▸ ABOUT THIS TASK
Below are the entries; transcribe them exactly and drop every picture.

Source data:
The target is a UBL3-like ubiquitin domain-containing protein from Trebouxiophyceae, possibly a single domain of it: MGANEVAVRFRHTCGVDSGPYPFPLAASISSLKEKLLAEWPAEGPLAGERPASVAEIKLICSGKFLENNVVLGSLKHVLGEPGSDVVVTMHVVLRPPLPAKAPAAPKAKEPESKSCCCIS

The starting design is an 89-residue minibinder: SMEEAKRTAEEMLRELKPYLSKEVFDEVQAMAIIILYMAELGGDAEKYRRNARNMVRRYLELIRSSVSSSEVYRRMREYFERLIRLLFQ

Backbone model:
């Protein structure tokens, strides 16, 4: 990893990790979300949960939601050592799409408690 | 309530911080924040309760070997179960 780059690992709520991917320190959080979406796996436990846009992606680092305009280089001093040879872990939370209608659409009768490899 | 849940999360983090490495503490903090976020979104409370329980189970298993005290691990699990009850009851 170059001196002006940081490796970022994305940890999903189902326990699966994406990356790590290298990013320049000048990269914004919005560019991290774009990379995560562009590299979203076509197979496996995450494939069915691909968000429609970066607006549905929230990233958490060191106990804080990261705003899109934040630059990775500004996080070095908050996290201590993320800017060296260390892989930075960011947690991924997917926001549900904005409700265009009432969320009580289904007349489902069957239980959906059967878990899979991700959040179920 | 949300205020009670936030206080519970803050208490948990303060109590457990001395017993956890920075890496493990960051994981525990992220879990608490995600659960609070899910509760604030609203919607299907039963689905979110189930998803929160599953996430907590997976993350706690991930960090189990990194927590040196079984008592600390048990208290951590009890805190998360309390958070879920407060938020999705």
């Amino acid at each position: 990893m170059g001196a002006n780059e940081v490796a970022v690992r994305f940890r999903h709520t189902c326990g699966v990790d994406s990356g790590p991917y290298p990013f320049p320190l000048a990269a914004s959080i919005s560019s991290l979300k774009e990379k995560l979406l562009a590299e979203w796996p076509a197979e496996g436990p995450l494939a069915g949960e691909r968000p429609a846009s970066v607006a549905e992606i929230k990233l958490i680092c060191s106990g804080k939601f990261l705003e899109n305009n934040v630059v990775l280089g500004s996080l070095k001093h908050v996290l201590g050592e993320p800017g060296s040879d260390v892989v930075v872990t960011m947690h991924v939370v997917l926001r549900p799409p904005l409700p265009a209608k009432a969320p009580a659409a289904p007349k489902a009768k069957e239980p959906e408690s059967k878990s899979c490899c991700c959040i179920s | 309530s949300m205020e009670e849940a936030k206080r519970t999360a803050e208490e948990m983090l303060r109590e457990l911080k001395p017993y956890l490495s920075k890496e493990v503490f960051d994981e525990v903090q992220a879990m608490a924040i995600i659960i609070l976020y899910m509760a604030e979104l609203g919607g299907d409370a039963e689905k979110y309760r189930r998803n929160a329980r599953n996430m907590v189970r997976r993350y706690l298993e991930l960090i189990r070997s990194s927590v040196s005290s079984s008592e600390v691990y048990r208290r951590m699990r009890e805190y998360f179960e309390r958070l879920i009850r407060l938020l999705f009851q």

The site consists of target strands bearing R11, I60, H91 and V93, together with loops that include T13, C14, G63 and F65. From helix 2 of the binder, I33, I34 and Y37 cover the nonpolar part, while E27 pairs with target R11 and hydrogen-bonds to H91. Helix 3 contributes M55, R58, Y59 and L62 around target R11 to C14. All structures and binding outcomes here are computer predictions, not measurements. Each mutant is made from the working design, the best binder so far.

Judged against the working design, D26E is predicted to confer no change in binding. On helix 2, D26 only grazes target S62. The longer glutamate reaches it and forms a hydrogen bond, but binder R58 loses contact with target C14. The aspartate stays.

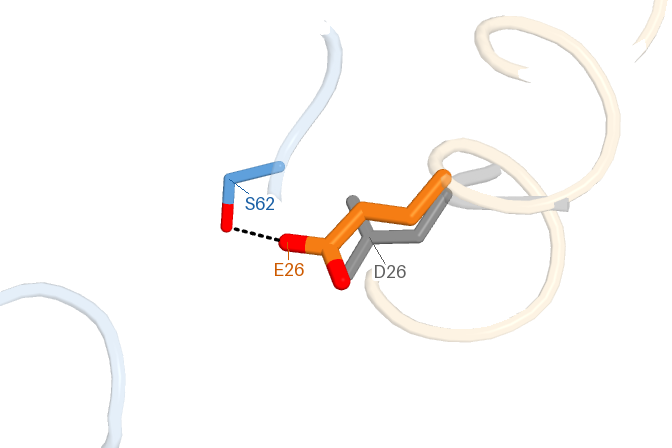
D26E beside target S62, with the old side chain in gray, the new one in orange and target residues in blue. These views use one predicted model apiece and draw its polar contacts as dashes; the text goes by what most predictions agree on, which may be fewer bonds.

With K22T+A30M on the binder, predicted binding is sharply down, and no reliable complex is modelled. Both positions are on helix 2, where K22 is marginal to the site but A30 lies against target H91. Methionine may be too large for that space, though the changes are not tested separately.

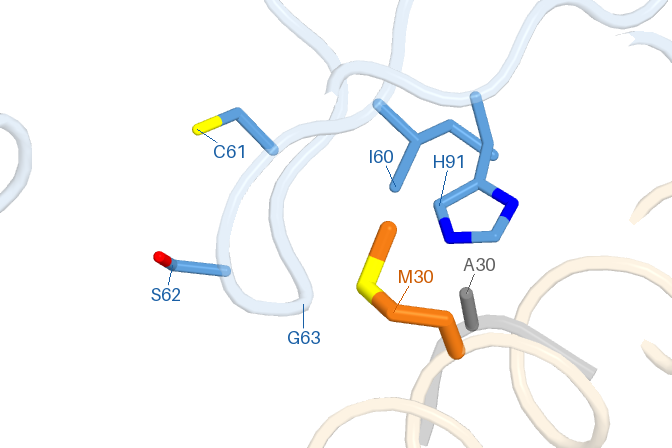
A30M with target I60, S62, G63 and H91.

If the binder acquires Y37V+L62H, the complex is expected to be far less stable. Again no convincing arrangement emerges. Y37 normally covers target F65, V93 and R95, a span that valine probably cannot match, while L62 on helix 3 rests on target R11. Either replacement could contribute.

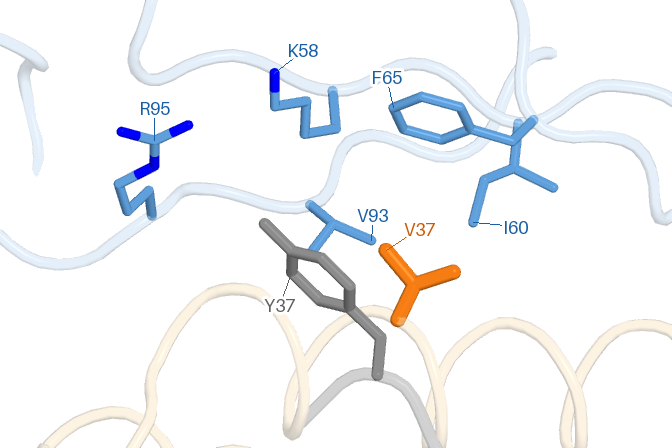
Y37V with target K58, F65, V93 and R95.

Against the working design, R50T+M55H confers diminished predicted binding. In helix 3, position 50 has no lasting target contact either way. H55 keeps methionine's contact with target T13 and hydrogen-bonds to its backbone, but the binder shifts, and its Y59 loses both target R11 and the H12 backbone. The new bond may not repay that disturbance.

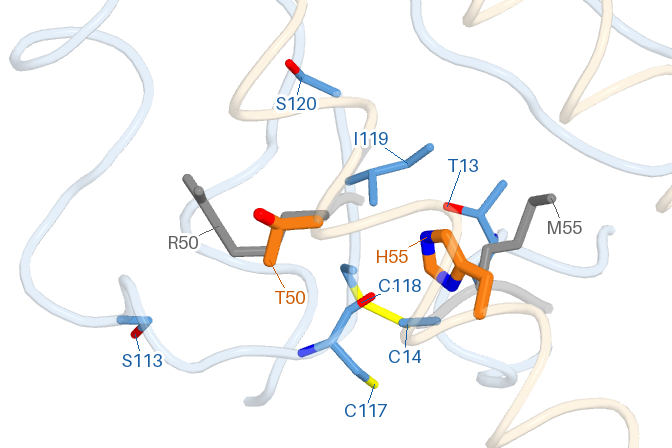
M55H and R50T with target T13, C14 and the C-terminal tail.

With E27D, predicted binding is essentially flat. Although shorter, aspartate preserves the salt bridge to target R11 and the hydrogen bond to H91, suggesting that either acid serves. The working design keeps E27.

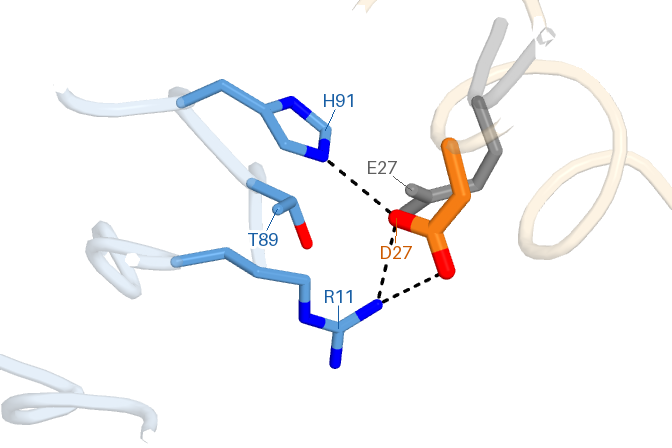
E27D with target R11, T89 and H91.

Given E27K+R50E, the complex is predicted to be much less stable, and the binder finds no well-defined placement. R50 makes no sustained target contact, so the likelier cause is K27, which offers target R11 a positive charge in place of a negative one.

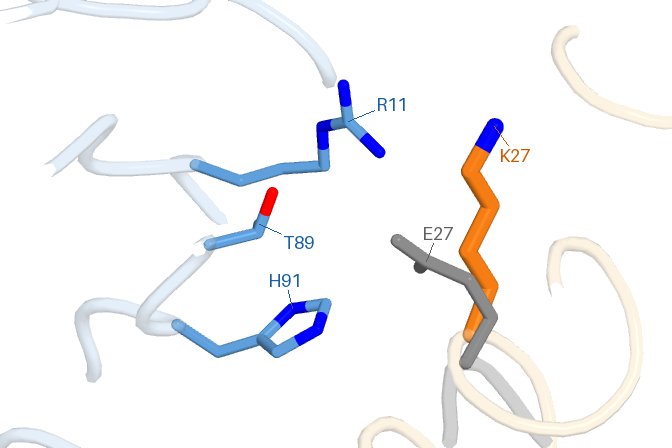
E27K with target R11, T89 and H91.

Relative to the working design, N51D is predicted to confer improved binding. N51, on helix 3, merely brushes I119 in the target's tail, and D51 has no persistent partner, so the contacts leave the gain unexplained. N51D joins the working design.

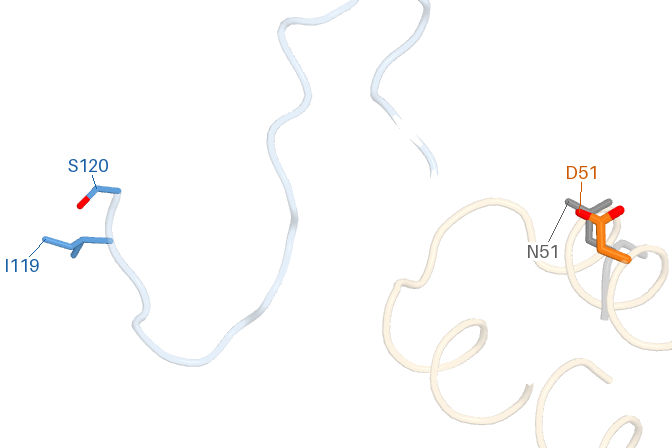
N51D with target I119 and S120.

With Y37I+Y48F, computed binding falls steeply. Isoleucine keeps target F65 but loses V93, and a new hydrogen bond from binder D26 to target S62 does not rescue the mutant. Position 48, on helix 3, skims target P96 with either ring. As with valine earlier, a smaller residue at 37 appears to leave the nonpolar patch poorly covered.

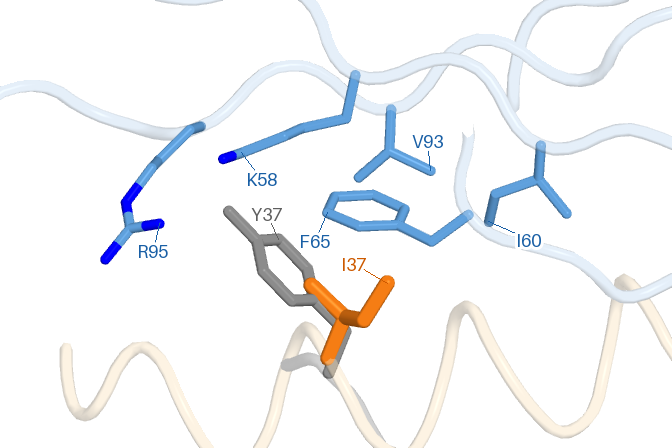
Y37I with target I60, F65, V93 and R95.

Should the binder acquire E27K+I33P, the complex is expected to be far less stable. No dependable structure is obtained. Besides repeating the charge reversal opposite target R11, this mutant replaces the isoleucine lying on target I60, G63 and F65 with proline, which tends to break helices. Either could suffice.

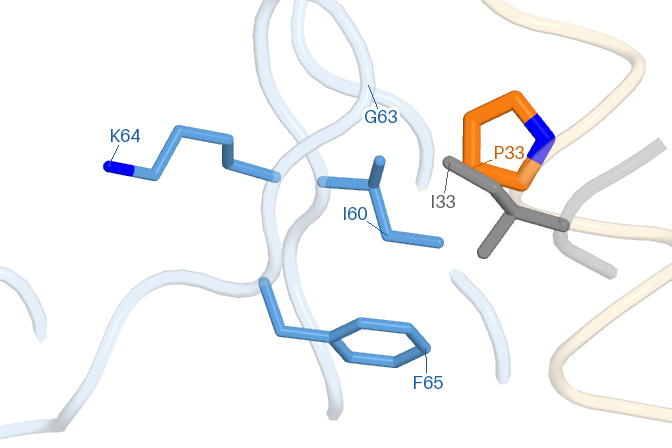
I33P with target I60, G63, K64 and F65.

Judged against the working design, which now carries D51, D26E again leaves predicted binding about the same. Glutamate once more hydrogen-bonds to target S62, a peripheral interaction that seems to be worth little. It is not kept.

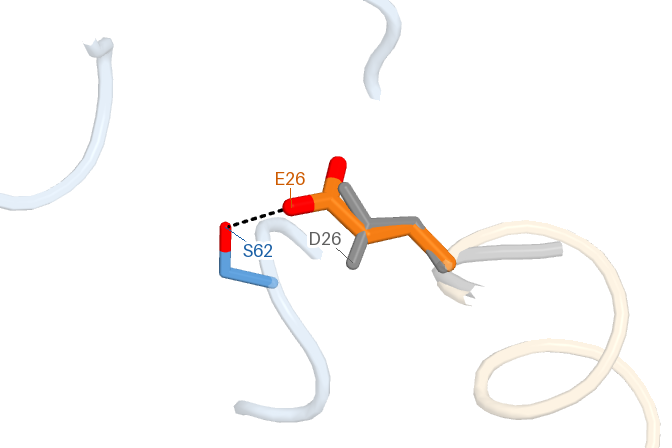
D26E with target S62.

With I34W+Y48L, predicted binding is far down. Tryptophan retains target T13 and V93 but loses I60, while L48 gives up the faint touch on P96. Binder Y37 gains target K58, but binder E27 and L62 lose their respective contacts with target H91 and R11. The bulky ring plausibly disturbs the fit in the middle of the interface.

▸ EXERCISE SOLUTION
The target is a UBL3-like ubiquitin domain-containing protein from Trebouxiophyceae, possibly a single domain of it: MGANEVAVRFRHTCGVDSGPYPFPLAASISSLKEKLLAEWPAEGPLAGERPASVAEIKLICSGKFLENNVVLGSLKHVLGEPGSDVVVTMHVVLRPPLPAKAPAAPKAKEPESKSCCCIS

The starting design is an 89-residue minibinder: SMEEAKRTAEEMLRELKPYLSKEVFDEVQAMAIIILYMAELGGDAEKYRRNARNMVRRYLELIRSSVSSSEVYRRMREYFERLIRLLFQ

Backbone model:
């Protein structure tokens, strides 16, 4: 990893990790979300949960939601050592799409408690 | 309530911080924040309760070997179960 780059690992709520991917320190959080979406796996436990846009992606680092305009280089001093040879872990939370209608659409009768490899 | 849940999360983090490495503490903090976020979104409370329980189970298993005290691990699990009850009851 170059001196002006940081490796970022994305940890999903189902326990699966994406990356790590290298990013320049000048990269914004919005560019991290774009990379995560562009590299979203076509197979496996995450494939069915691909968000429609970066607006549905929230990233958490060191106990804080990261705003899109934040630059990775500004996080070095908050996290201590993320800017060296260390892989930075960011947690991924997917926001549900904005409700265009009432969320009580289904007349489902069957239980959906059967878990899979991700959040179920 | 949300205020009670936030206080519970803050208490948990303060109590457990001395017993956890920075890496493990960051994981525990992220879990608490995600659960609070899910509760604030609203919607299907039963689905979110189930998803929160599953996430907590997976993350706690991930960090189990990194927590040196079984008592600390048990208290951590009890805190998360309390958070879920407060938020999705």
């Amino acid at each position: 990893m170059g001196a002006n780059e940081v490796a970022v690992r994305f940890r999903h709520t189902c326990g699966v990790d994406s990356g790590p991917y290298p990013f320049p320190l000048a990269a914004s959080i919005s560019s991290l979300k774009e990379k995560l979406l562009a590299e979203w796996p076509a197979e496996g436990p995450l494939a069915g949960e691909r968000p429609a846009s970066v607006a549905e992606i929230k990233l958490i680092c060191s106990g804080k939601f990261l705003e899109n305009n934040v630059v990775l280089g500004s996080l070095k001093h908050v996290l201590g050592e993320p800017g060296s040879d260390v892989v930075v872990t960011m947690h991924v939370v997917l926001r549900p799409p904005l409700p265009a209608k009432a969320p009580a659409a289904p007349k489902a009768k069957e239980p959906e408690s059967k878990s899979c490899c991700c959040i179920s | 309530s949300m205020e009670e849940a936030k206080r519970t999360a803050e208490e948990m983090l303060r109590e457990l911080k001395p017993y956890l490495s920075k890496e493990v503490f960051d994981e525990v903090q992220a879990m608490a924040i995600i659960i609070l976020y899910m509760a604030e979104l609203g919607g299907d409370a039963e689905k979110y309760r189930r998803n929160a329980r599953n996430m907590v189970r997976r993350y706690l298993e991930l960090i189990r070997s990194s927590v040196s005290s079984s008592e600390v691990y048990r208290r951590m699990r009890e805190y998360f179960e309390r958070l879920i009850r407060l938020l999705f009851q």

The site consists of target strands bearing R11, I60, H91 and V93, together with loops that include T13, C14, G63 and F65. From helix 2 of the binder, I33, I34 and Y37 cover the nonpolar part, while E27 pairs with target R11 and hydrogen-bonds to H91. Helix 3 contributes M55, R58, Y59 and L62 around target R11 to C14. All structures and binding outcomes here are computer predictions, not measurements. Each mutant is made from the working design, the best binder so far.

Judged against the working design, D26E is predicted to confer no change in binding. On helix 2, D26 only grazes target S62. The longer glutamate reaches it and forms a hydrogen bond, but binder R58 loses contact with target C14. The aspartate stays.

D26E beside target S62, with the old side chain in gray, the new one in orange and target residues in blue. These views use one predicted model apiece and draw its polar contacts as dashes; the text goes by what most predictions agree on, which may be fewer bonds.

With K22T+A30M on the binder, predicted binding is sharply down, and no reliable complex is modelled. Both positions are on helix 2, where K22 is marginal to the site but A30 lies against target H91. Methionine may be too large for that space, though the changes are not tested separately.

A30M with target I60, S62, G63 and H91.

If the binder acquires Y37V+L62H, the complex is expected to be far less stable. Again no convincing arrangement emerges. Y37 normally covers target F65, V93 and R95, a span that valine probably cannot match, while L62 on helix 3 rests on target R11. Either replacement could contribute.

Y37V with target K58, F65, V93 and R95.

Against the working design, R50T+M55H confers diminished predicted binding. In helix 3, position 50 has no lasting target contact either way. H55 keeps methionine's contact with target T13 and hydrogen-bonds to its backbone, but the binder shifts, and its Y59 loses both target R11 and the H12 backbone. The new bond may not repay that disturbance.

M55H and R50T with target T13, C14 and the C-terminal tail.

With E27D, predicted binding is essentially flat. Although shorter, aspartate preserves the salt bridge to target R11 and the hydrogen bond to H91, suggesting that either acid serves. The working design keeps E27.

E27D with target R11, T89 and H91.

Given E27K+R50E, the complex is predicted to be much less stable, and the binder finds no well-defined placement. R50 makes no sustained target contact, so the likelier cause is K27, which offers target R11 a positive charge in place of a negative one.

E27K with target R11, T89 and H91.

Relative to the working design, N51D is predicted to confer improved binding. N51, on helix 3, merely brushes I119 in the target's tail, and D51 has no persistent partner, so the contacts leave the gain unexplained. N51D joins the working design.

N51D with target I119 and S120.

With Y37I+Y48F, computed binding falls steeply. Isoleucine keeps target F65 but loses V93, and a new hydrogen bond from binder D26 to target S62 does not rescue the mutant. Position 48, on helix 3, skims target P96 with either ring. As with valine earlier, a smaller residue at 37 appears to leave the nonpolar patch poorly covered.

Y37I with target I60, F65, V93 and R95.

Should the binder acquire E27K+I33P, the complex is expected to be far less stable. No dependable structure is obtained. Besides repeating the charge reversal opposite target R11, this mutant replaces the isoleucine lying on target I60, G63 and F65 with proline, which tends to break helices. Either could suffice.

I33P with target I60, G63, K64 and F65.

Judged against the working design, which now carries D51, D26E again leaves predicted binding about the same. Glutamate once more hydrogen-bonds to target S62, a peripheral interaction that seems to be worth little. It is not kept.

D26E with target S62.

With I34W+Y48L, predicted binding is far down. Tryptophan retains target T13 and V93 but loses I60, while L48 gives up the faint touch on P96. Binder Y37 gains target K58, but binder E27 and L62 lose their respective contacts with target H91 and R11. The bulky ring plausibly disturbs the fit in the middle of the interface.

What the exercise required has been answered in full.